> Dataset content
►
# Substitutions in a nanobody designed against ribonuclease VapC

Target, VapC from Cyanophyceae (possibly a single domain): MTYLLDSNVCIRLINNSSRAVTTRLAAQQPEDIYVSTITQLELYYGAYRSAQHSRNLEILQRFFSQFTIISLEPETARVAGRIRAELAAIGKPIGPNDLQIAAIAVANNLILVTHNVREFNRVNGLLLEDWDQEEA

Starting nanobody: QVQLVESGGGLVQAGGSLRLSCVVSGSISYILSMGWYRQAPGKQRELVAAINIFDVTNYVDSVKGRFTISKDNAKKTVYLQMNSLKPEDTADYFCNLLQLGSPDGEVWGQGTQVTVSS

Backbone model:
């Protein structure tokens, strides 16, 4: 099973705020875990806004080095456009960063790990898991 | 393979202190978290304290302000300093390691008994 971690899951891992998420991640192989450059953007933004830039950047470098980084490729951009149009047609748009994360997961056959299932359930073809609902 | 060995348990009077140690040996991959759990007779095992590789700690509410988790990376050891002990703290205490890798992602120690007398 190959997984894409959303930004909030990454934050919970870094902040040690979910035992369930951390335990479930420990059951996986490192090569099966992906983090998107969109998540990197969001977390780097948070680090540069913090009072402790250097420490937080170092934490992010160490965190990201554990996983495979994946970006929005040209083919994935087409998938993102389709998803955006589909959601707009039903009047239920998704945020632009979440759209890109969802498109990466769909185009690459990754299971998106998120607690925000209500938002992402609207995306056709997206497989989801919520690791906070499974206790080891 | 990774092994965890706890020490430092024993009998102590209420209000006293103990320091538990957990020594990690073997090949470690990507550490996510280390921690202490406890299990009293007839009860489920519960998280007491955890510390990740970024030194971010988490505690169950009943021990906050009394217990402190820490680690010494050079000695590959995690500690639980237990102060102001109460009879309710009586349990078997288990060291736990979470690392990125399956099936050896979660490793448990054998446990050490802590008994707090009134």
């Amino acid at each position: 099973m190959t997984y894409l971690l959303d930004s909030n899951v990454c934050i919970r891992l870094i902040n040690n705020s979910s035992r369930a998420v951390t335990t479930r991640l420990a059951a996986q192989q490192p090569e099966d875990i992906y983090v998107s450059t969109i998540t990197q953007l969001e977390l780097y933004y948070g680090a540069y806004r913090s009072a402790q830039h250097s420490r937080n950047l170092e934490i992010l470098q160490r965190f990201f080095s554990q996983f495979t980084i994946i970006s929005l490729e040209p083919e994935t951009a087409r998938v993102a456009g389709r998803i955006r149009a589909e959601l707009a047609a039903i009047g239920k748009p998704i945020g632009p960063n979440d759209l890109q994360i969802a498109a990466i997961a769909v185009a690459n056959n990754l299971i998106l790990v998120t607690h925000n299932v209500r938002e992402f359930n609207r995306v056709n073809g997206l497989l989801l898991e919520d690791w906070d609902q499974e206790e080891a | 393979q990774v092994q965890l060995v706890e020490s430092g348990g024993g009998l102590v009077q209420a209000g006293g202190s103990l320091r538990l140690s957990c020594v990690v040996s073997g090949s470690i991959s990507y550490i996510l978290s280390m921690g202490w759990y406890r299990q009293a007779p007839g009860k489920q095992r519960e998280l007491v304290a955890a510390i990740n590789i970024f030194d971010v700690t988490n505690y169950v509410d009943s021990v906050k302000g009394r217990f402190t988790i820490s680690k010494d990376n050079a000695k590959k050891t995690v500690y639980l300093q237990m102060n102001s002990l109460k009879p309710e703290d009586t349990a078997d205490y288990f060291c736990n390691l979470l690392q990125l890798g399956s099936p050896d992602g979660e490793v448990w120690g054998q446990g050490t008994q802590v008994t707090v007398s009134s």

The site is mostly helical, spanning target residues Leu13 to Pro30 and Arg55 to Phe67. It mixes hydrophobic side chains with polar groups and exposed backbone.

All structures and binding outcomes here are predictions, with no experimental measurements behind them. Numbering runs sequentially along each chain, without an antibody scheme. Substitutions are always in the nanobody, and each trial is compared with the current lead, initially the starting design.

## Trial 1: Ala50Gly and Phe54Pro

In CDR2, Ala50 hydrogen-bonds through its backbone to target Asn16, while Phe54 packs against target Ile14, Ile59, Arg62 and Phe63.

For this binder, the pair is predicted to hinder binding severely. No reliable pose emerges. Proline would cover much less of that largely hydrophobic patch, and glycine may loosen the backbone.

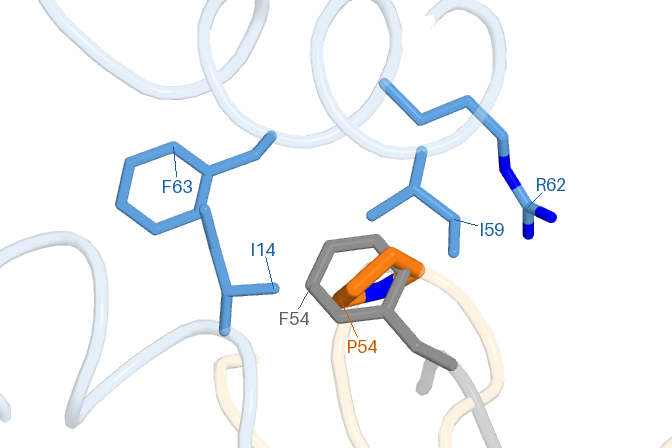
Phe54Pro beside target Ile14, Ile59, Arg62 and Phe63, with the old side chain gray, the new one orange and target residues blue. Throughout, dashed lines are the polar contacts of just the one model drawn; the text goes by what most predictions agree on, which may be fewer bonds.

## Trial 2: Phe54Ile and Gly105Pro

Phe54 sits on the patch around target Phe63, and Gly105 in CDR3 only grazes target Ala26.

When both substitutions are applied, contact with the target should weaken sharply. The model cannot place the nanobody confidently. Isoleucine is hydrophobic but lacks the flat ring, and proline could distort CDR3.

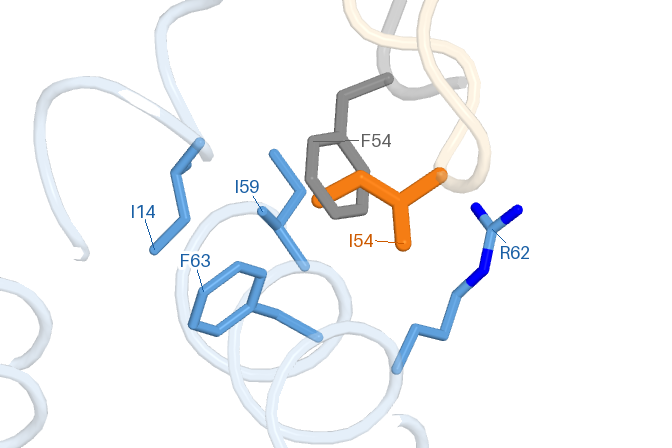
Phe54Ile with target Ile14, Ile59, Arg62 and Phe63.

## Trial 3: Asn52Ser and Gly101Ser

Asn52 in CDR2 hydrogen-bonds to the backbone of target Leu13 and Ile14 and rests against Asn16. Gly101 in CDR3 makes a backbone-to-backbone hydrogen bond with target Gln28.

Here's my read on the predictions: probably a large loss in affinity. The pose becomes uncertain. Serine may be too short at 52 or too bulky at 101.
◄
> Your task
The records above must be repeated in full and exactly, but without any of the pictures.

> Solution to this task
# Substitutions in a nanobody designed against ribonuclease VapC

Target, VapC from Cyanophyceae (possibly a single domain): MTYLLDSNVCIRLINNSSRAVTTRLAAQQPEDIYVSTITQLELYYGAYRSAQHSRNLEILQRFFSQFTIISLEPETARVAGRIRAELAAIGKPIGPNDLQIAAIAVANNLILVTHNVREFNRVNGLLLEDWDQEEA

Starting nanobody: QVQLVESGGGLVQAGGSLRLSCVVSGSISYILSMGWYRQAPGKQRELVAAINIFDVTNYVDSVKGRFTISKDNAKKTVYLQMNSLKPEDTADYFCNLLQLGSPDGEVWGQGTQVTVSS

Backbone model:
């Protein structure tokens, strides 16, 4: 099973705020875990806004080095456009960063790990898991 | 393979202190978290304290302000300093390691008994 971690899951891992998420991640192989450059953007933004830039950047470098980084490729951009149009047609748009994360997961056959299932359930073809609902 | 060995348990009077140690040996991959759990007779095992590789700690509410988790990376050891002990703290205490890798992602120690007398 190959997984894409959303930004909030990454934050919970870094902040040690979910035992369930951390335990479930420990059951996986490192090569099966992906983090998107969109998540990197969001977390780097948070680090540069913090009072402790250097420490937080170092934490992010160490965190990201554990996983495979994946970006929005040209083919994935087409998938993102389709998803955006589909959601707009039903009047239920998704945020632009979440759209890109969802498109990466769909185009690459990754299971998106998120607690925000209500938002992402609207995306056709997206497989989801919520690791906070499974206790080891 | 990774092994965890706890020490430092024993009998102590209420209000006293103990320091538990957990020594990690073997090949470690990507550490996510280390921690202490406890299990009293007839009860489920519960998280007491955890510390990740970024030194971010988490505690169950009943021990906050009394217990402190820490680690010494050079000695590959995690500690639980237990102060102001109460009879309710009586349990078997288990060291736990979470690392990125399956099936050896979660490793448990054998446990050490802590008994707090009134």
């Amino acid at each position: 099973m190959t997984y894409l971690l959303d930004s909030n899951v990454c934050i919970r891992l870094i902040n040690n705020s979910s035992r369930a998420v951390t335990t479930r991640l420990a059951a996986q192989q490192p090569e099966d875990i992906y983090v998107s450059t969109i998540t990197q953007l969001e977390l780097y933004y948070g680090a540069y806004r913090s009072a402790q830039h250097s420490r937080n950047l170092e934490i992010l470098q160490r965190f990201f080095s554990q996983f495979t980084i994946i970006s929005l490729e040209p083919e994935t951009a087409r998938v993102a456009g389709r998803i955006r149009a589909e959601l707009a047609a039903i009047g239920k748009p998704i945020g632009p960063n979440d759209l890109q994360i969802a498109a990466i997961a769909v185009a690459n056959n990754l299971i998106l790990v998120t607690h925000n299932v209500r938002e992402f359930n609207r995306v056709n073809g997206l497989l989801l898991e919520d690791w906070d609902q499974e206790e080891a | 393979q990774v092994q965890l060995v706890e020490s430092g348990g024993g009998l102590v009077q209420a209000g006293g202190s103990l320091r538990l140690s957990c020594v990690v040996s073997g090949s470690i991959s990507y550490i996510l978290s280390m921690g202490w759990y406890r299990q009293a007779p007839g009860k489920q095992r519960e998280l007491v304290a955890a510390i990740n590789i970024f030194d971010v700690t988490n505690y169950v509410d009943s021990v906050k302000g009394r217990f402190t988790i820490s680690k010494d990376n050079a000695k590959k050891t995690v500690y639980l300093q237990m102060n102001s002990l109460k009879p309710e703290d009586t349990a078997d205490y288990f060291c736990n390691l979470l690392q990125l890798g399956s099936p050896d992602g979660e490793v448990w120690g054998q446990g050490t008994q802590v008994t707090v007398s009134s």

The site is mostly helical, spanning target residues Leu13 to Pro30 and Arg55 to Phe67. It mixes hydrophobic side chains with polar groups and exposed backbone.

All structures and binding outcomes here are predictions, with no experimental measurements behind them. Numbering runs sequentially along each chain, without an antibody scheme. Substitutions are always in the nanobody, and each trial is compared with the current lead, initially the starting design.

## Trial 1: Ala50Gly and Phe54Pro

In CDR2, Ala50 hydrogen-bonds through its backbone to target Asn16, while Phe54 packs against target Ile14, Ile59, Arg62 and Phe63.

For this binder, the pair is predicted to hinder binding severely. No reliable pose emerges. Proline would cover much less of that largely hydrophobic patch, and glycine may loosen the backbone.

Phe54Pro beside target Ile14, Ile59, Arg62 and Phe63, with the old side chain gray, the new one orange and target residues blue. Throughout, dashed lines are the polar contacts of just the one model drawn; the text goes by what most predictions agree on, which may be fewer bonds.

## Trial 2: Phe54Ile and Gly105Pro

Phe54 sits on the patch around target Phe63, and Gly105 in CDR3 only grazes target Ala26.

When both substitutions are applied, contact with the target should weaken sharply. The model cannot place the nanobody confidently. Isoleucine is hydrophobic but lacks the flat ring, and proline could distort CDR3.

Phe54Ile with target Ile14, Ile59, Arg62 and Phe63.

## Trial 3: Asn52Ser and Gly101Ser

Asn52 in CDR2 hydrogen-bonds to the backbone of target Leu13 and Ile14 and rests against Asn16. Gly101 in CDR3 makes a backbone-to-backbone hydrogen bond with target Gln28.

Here's my read on the predictions: probably a large loss in affinity. The pose becomes uncertain. Serine may be too short at 52 or too bulky at 101.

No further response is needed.